FDA Approves Generic Enzalutamide Tablets, Including Higher-Strength Options

Lupin Limited has received tentative approval from the FDA for its abbreviated new drug application (ANDA) for enzalutamide (Xtandi) tablets in 4 strengths: 40 mg, 80 mg, 120 mg, and 160 mg.¹

The 40 mg and 80 mg formulations were approved as bioequivalent to the reference listed drug. The 120 mg and 160 mg strengths are not currently available in the branded tablet formulation and would offer alternative dosing configurations for prescribers and patients if final approval is granted.
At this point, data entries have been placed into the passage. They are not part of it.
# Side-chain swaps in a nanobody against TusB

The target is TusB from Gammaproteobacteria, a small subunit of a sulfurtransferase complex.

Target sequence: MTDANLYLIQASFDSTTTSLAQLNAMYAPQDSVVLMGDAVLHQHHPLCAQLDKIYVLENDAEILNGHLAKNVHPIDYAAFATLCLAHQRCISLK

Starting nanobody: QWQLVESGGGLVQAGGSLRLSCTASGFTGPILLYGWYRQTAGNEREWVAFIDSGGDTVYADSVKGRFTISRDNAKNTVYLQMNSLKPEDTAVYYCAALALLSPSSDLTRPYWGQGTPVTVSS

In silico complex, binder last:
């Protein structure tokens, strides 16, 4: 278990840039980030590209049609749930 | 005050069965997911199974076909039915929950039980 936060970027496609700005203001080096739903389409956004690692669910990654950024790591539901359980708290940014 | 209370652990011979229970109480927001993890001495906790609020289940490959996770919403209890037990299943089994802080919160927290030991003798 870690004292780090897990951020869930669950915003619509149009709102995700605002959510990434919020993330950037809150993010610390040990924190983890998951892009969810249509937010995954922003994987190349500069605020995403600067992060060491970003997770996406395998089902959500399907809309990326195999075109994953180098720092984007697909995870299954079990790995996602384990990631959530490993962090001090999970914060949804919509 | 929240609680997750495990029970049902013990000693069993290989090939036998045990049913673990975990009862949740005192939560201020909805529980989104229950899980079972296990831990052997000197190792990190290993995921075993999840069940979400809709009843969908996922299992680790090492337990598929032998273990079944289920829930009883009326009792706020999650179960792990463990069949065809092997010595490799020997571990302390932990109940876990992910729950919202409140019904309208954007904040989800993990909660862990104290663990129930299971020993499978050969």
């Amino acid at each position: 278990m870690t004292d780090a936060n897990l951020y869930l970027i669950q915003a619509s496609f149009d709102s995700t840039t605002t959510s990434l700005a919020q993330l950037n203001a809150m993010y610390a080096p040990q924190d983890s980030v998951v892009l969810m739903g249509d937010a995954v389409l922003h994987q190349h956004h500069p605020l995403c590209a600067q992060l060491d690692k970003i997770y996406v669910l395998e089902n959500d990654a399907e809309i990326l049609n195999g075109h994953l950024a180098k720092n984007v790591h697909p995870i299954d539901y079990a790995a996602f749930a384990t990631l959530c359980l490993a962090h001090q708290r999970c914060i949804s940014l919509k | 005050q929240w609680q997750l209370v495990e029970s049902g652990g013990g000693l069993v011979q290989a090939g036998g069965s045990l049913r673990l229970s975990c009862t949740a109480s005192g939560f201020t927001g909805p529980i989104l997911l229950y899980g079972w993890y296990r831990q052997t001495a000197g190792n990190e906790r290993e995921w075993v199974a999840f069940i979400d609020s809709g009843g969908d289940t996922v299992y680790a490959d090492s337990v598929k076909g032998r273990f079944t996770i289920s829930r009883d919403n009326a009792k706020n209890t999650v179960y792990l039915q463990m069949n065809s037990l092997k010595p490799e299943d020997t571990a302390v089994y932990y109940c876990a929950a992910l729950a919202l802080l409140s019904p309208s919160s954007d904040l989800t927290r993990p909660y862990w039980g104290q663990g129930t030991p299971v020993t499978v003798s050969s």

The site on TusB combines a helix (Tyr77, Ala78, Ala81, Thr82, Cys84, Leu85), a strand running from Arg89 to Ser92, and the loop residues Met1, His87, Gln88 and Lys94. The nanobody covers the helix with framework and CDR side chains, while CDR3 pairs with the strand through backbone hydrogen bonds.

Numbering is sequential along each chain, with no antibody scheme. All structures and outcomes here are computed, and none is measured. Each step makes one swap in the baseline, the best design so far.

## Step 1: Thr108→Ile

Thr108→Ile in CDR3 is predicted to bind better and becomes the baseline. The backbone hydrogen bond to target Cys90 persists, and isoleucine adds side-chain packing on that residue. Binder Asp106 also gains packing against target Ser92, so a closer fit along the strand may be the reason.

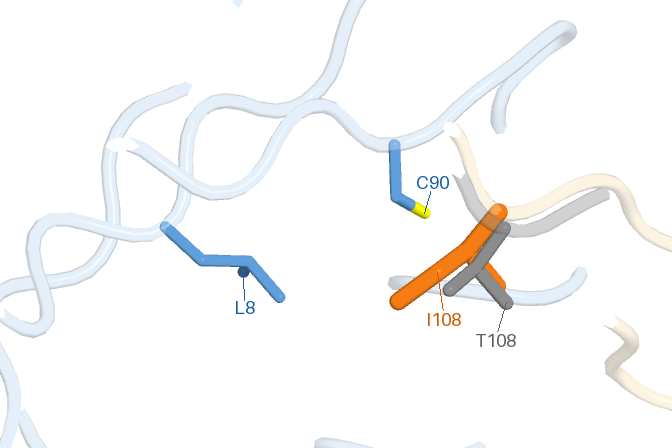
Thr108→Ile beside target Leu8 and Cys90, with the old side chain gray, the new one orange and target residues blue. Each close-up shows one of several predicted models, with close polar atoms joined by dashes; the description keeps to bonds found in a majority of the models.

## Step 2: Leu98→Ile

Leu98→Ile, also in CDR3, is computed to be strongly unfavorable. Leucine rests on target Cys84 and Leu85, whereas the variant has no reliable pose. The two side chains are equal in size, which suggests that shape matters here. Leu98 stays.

Tentative approval indicates that the ANDA meets all required quality, safety, and efficacy standards but that final approval is deferred pending the expiration of applicable patents or exclusivity periods protecting the reference listed drug.

Clinical Context

Enzalutamide is an androgen receptor pathway inhibitor (ARPI) indicated for 3 prostate cancer settings: castration-resistant prostate cancer (CRPC), metastatic castration-sensitive prostate cancer (mCSPC), and nonmetastatic castration-sensitive prostate cancer (nmCSPC) with biochemical recurrence at high risk for metastasis.² The recommended dosage per the current prescribing information is 160 mg administered orally once daily. For CRPC and mCSPC, concurrent gonadotropin-releasing hormone (GnRH) analog therapy as androgen deprivation therapy (ADT) or prior bilateral orchiectomy is required; in nmCSPC with high-risk biochemical recurrence, enzalutamide may be used with or without a GnRH analog, with a treatment suspension option for patients who achieve undetectable prostate-specific antigen (PSA) after 36 weeks.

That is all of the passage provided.